▶ **Given information**:
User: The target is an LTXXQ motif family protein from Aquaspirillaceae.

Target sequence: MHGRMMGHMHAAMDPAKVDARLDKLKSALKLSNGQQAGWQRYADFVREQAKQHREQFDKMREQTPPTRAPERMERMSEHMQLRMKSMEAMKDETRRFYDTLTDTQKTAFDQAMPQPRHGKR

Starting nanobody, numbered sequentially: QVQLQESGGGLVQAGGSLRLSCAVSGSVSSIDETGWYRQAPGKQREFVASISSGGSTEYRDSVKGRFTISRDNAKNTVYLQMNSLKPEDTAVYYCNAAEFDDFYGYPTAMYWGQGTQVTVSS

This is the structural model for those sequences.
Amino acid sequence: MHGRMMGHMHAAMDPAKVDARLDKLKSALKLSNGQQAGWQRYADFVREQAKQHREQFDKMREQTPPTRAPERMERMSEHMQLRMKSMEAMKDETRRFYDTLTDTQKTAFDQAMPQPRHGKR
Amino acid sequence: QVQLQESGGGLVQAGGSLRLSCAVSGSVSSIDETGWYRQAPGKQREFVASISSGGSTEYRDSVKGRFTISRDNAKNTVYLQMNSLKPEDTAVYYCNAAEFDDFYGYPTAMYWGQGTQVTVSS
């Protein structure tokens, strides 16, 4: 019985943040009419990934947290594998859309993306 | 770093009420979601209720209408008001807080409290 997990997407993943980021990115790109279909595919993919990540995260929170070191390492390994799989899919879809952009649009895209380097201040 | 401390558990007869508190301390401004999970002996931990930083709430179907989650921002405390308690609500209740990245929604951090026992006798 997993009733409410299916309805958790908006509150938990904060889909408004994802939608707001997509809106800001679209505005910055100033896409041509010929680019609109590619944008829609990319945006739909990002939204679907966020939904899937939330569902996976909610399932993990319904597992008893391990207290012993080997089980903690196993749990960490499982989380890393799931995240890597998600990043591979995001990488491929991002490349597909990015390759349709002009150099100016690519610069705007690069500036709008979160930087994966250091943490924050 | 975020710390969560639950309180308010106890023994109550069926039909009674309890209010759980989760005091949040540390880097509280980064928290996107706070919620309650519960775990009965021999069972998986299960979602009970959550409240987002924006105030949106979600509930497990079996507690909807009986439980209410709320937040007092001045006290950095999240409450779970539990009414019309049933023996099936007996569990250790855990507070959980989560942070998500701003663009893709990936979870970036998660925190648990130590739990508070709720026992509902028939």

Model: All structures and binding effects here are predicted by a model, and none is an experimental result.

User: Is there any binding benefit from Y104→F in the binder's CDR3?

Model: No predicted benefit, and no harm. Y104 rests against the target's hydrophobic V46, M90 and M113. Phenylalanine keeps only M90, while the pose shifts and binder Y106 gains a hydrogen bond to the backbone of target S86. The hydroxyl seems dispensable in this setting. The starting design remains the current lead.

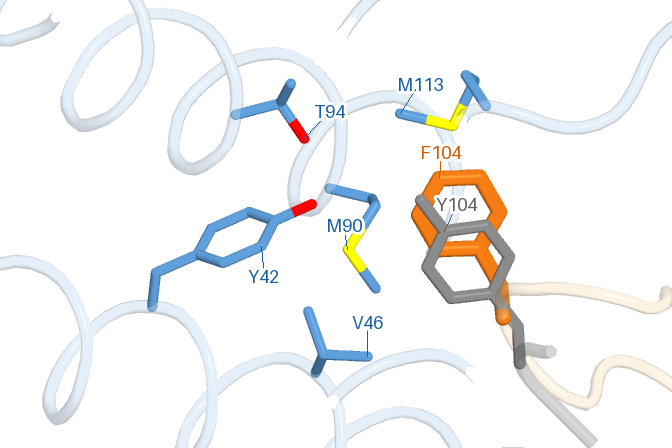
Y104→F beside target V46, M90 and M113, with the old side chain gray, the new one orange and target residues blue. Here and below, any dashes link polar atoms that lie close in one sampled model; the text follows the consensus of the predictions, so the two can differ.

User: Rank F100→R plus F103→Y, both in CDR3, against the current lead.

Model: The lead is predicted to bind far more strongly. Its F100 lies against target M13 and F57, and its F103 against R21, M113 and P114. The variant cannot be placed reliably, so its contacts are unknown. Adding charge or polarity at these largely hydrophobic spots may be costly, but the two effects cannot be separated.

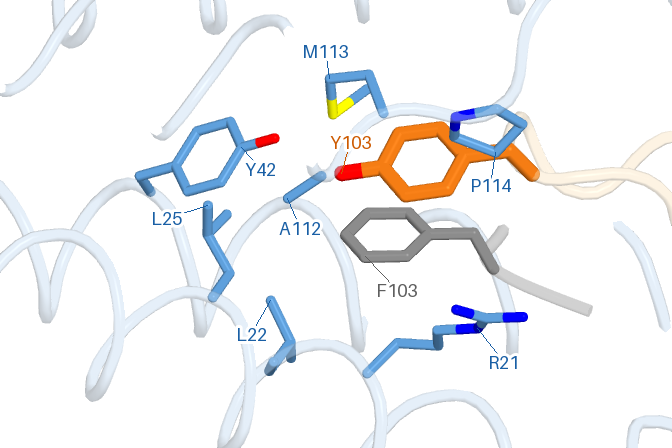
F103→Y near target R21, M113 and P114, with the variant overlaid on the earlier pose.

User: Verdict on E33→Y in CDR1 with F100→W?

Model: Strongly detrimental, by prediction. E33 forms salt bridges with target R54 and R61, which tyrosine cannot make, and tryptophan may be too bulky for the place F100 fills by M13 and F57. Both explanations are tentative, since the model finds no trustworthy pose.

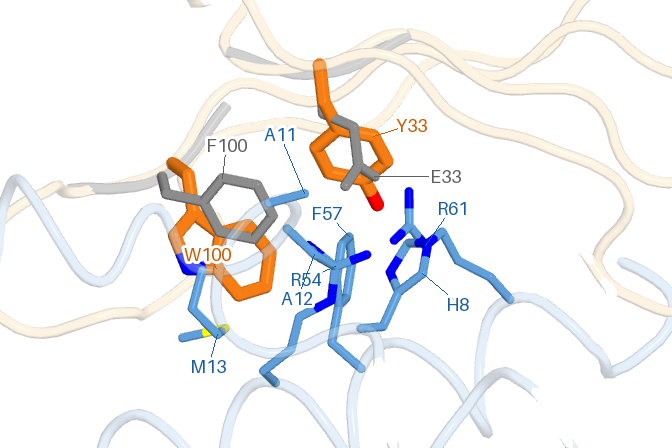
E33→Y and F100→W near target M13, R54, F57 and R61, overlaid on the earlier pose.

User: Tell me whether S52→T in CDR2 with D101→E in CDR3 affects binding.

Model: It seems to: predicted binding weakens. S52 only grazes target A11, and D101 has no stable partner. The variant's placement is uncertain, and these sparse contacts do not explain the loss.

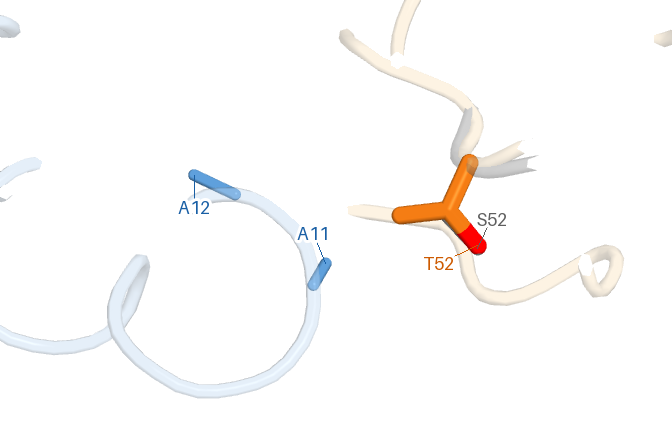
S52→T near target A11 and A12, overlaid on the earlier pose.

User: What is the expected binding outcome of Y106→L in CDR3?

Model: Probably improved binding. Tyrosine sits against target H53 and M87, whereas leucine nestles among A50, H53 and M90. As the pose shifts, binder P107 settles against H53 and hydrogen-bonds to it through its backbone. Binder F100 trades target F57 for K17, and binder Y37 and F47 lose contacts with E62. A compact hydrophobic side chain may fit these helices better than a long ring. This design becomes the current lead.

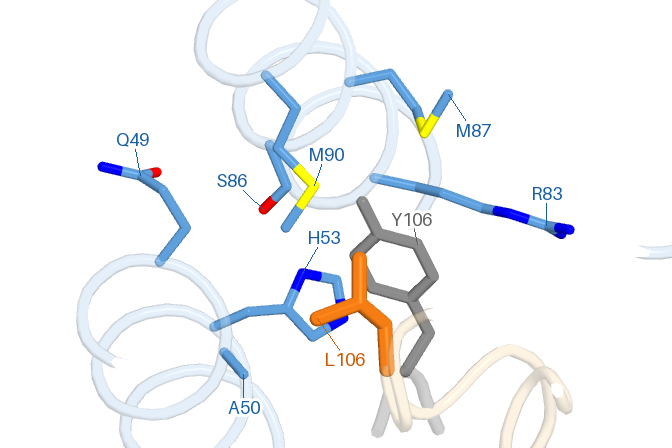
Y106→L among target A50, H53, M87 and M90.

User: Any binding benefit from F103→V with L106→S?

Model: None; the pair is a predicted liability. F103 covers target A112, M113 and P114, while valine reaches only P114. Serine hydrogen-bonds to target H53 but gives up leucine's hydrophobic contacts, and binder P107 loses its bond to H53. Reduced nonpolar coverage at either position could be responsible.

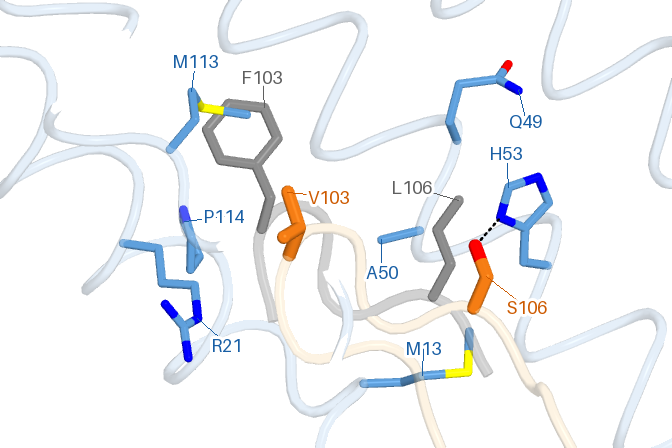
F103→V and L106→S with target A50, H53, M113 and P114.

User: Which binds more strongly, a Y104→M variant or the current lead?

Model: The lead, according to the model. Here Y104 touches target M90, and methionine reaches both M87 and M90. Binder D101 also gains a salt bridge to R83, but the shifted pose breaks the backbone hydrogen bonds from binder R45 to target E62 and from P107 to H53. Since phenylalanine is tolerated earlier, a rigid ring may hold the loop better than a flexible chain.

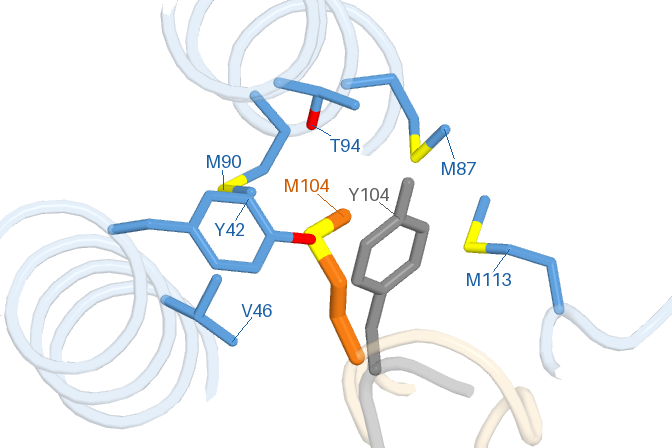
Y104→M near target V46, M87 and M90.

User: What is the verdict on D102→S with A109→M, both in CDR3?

▶ **Task details**: Output the records above exactly as written, but leave out the pictures.

▶ **Solution**:
User: The target is an LTXXQ motif family protein from Aquaspirillaceae.

Target sequence: MHGRMMGHMHAAMDPAKVDARLDKLKSALKLSNGQQAGWQRYADFVREQAKQHREQFDKMREQTPPTRAPERMERMSEHMQLRMKSMEAMKDETRRFYDTLTDTQKTAFDQAMPQPRHGKR

Starting nanobody, numbered sequentially: QVQLQESGGGLVQAGGSLRLSCAVSGSVSSIDETGWYRQAPGKQREFVASISSGGSTEYRDSVKGRFTISRDNAKNTVYLQMNSLKPEDTAVYYCNAAEFDDFYGYPTAMYWGQGTQVTVSS

This is the structural model for those sequences.
Amino acid sequence: MHGRMMGHMHAAMDPAKVDARLDKLKSALKLSNGQQAGWQRYADFVREQAKQHREQFDKMREQTPPTRAPERMERMSEHMQLRMKSMEAMKDETRRFYDTLTDTQKTAFDQAMPQPRHGKR
Amino acid sequence: QVQLQESGGGLVQAGGSLRLSCAVSGSVSSIDETGWYRQAPGKQREFVASISSGGSTEYRDSVKGRFTISRDNAKNTVYLQMNSLKPEDTAVYYCNAAEFDDFYGYPTAMYWGQGTQVTVSS
């Protein structure tokens, strides 16, 4: 019985943040009419990934947290594998859309993306 | 770093009420979601209720209408008001807080409290 997990997407993943980021990115790109279909595919993919990540995260929170070191390492390994799989899919879809952009649009895209380097201040 | 401390558990007869508190301390401004999970002996931990930083709430179907989650921002405390308690609500209740990245929604951090026992006798 997993009733409410299916309805958790908006509150938990904060889909408004994802939608707001997509809106800001679209505005910055100033896409041509010929680019609109590619944008829609990319945006739909990002939204679907966020939904899937939330569902996976909610399932993990319904597992008893391990207290012993080997089980903690196993749990960490499982989380890393799931995240890597998600990043591979995001990488491929991002490349597909990015390759349709002009150099100016690519610069705007690069500036709008979160930087994966250091943490924050 | 975020710390969560639950309180308010106890023994109550069926039909009674309890209010759980989760005091949040540390880097509280980064928290996107706070919620309650519960775990009965021999069972998986299960979602009970959550409240987002924006105030949106979600509930497990079996507690909807009986439980209410709320937040007092001045006290950095999240409450779970539990009414019309049933023996099936007996569990250790855990507070959980989560942070998500701003663009893709990936979870970036998660925190648990130590739990508070709720026992509902028939």

Model: All structures and binding effects here are predicted by a model, and none is an experimental result.

User: Is there any binding benefit from Y104→F in the binder's CDR3?

Model: No predicted benefit, and no harm. Y104 rests against the target's hydrophobic V46, M90 and M113. Phenylalanine keeps only M90, while the pose shifts and binder Y106 gains a hydrogen bond to the backbone of target S86. The hydroxyl seems dispensable in this setting. The starting design remains the current lead.

Y104→F beside target V46, M90 and M113, with the old side chain gray, the new one orange and target residues blue. Here and below, any dashes link polar atoms that lie close in one sampled model; the text follows the consensus of the predictions, so the two can differ.

User: Rank F100→R plus F103→Y, both in CDR3, against the current lead.

Model: The lead is predicted to bind far more strongly. Its F100 lies against target M13 and F57, and its F103 against R21, M113 and P114. The variant cannot be placed reliably, so its contacts are unknown. Adding charge or polarity at these largely hydrophobic spots may be costly, but the two effects cannot be separated.

F103→Y near target R21, M113 and P114, with the variant overlaid on the earlier pose.

User: Verdict on E33→Y in CDR1 with F100→W?

Model: Strongly detrimental, by prediction. E33 forms salt bridges with target R54 and R61, which tyrosine cannot make, and tryptophan may be too bulky for the place F100 fills by M13 and F57. Both explanations are tentative, since the model finds no trustworthy pose.

E33→Y and F100→W near target M13, R54, F57 and R61, overlaid on the earlier pose.

User: Tell me whether S52→T in CDR2 with D101→E in CDR3 affects binding.

Model: It seems to: predicted binding weakens. S52 only grazes target A11, and D101 has no stable partner. The variant's placement is uncertain, and these sparse contacts do not explain the loss.

S52→T near target A11 and A12, overlaid on the earlier pose.

User: What is the expected binding outcome of Y106→L in CDR3?

Model: Probably improved binding. Tyrosine sits against target H53 and M87, whereas leucine nestles among A50, H53 and M90. As the pose shifts, binder P107 settles against H53 and hydrogen-bonds to it through its backbone. Binder F100 trades target F57 for K17, and binder Y37 and F47 lose contacts with E62. A compact hydrophobic side chain may fit these helices better than a long ring. This design becomes the current lead.

Y106→L among target A50, H53, M87 and M90.

User: Any binding benefit from F103→V with L106→S?

Model: None; the pair is a predicted liability. F103 covers target A112, M113 and P114, while valine reaches only P114. Serine hydrogen-bonds to target H53 but gives up leucine's hydrophobic contacts, and binder P107 loses its bond to H53. Reduced nonpolar coverage at either position could be responsible.

F103→V and L106→S with target A50, H53, M113 and P114.

User: Which binds more strongly, a Y104→M variant or the current lead?

Model: The lead, according to the model. Here Y104 touches target M90, and methionine reaches both M87 and M90. Binder D101 also gains a salt bridge to R83, but the shifted pose breaks the backbone hydrogen bonds from binder R45 to target E62 and from P107 to H53. Since phenylalanine is tolerated earlier, a rigid ring may hold the loop better than a flexible chain.

Y104→M near target V46, M87 and M90.

User: What is the verdict on D102→S with A109→M, both in CDR3?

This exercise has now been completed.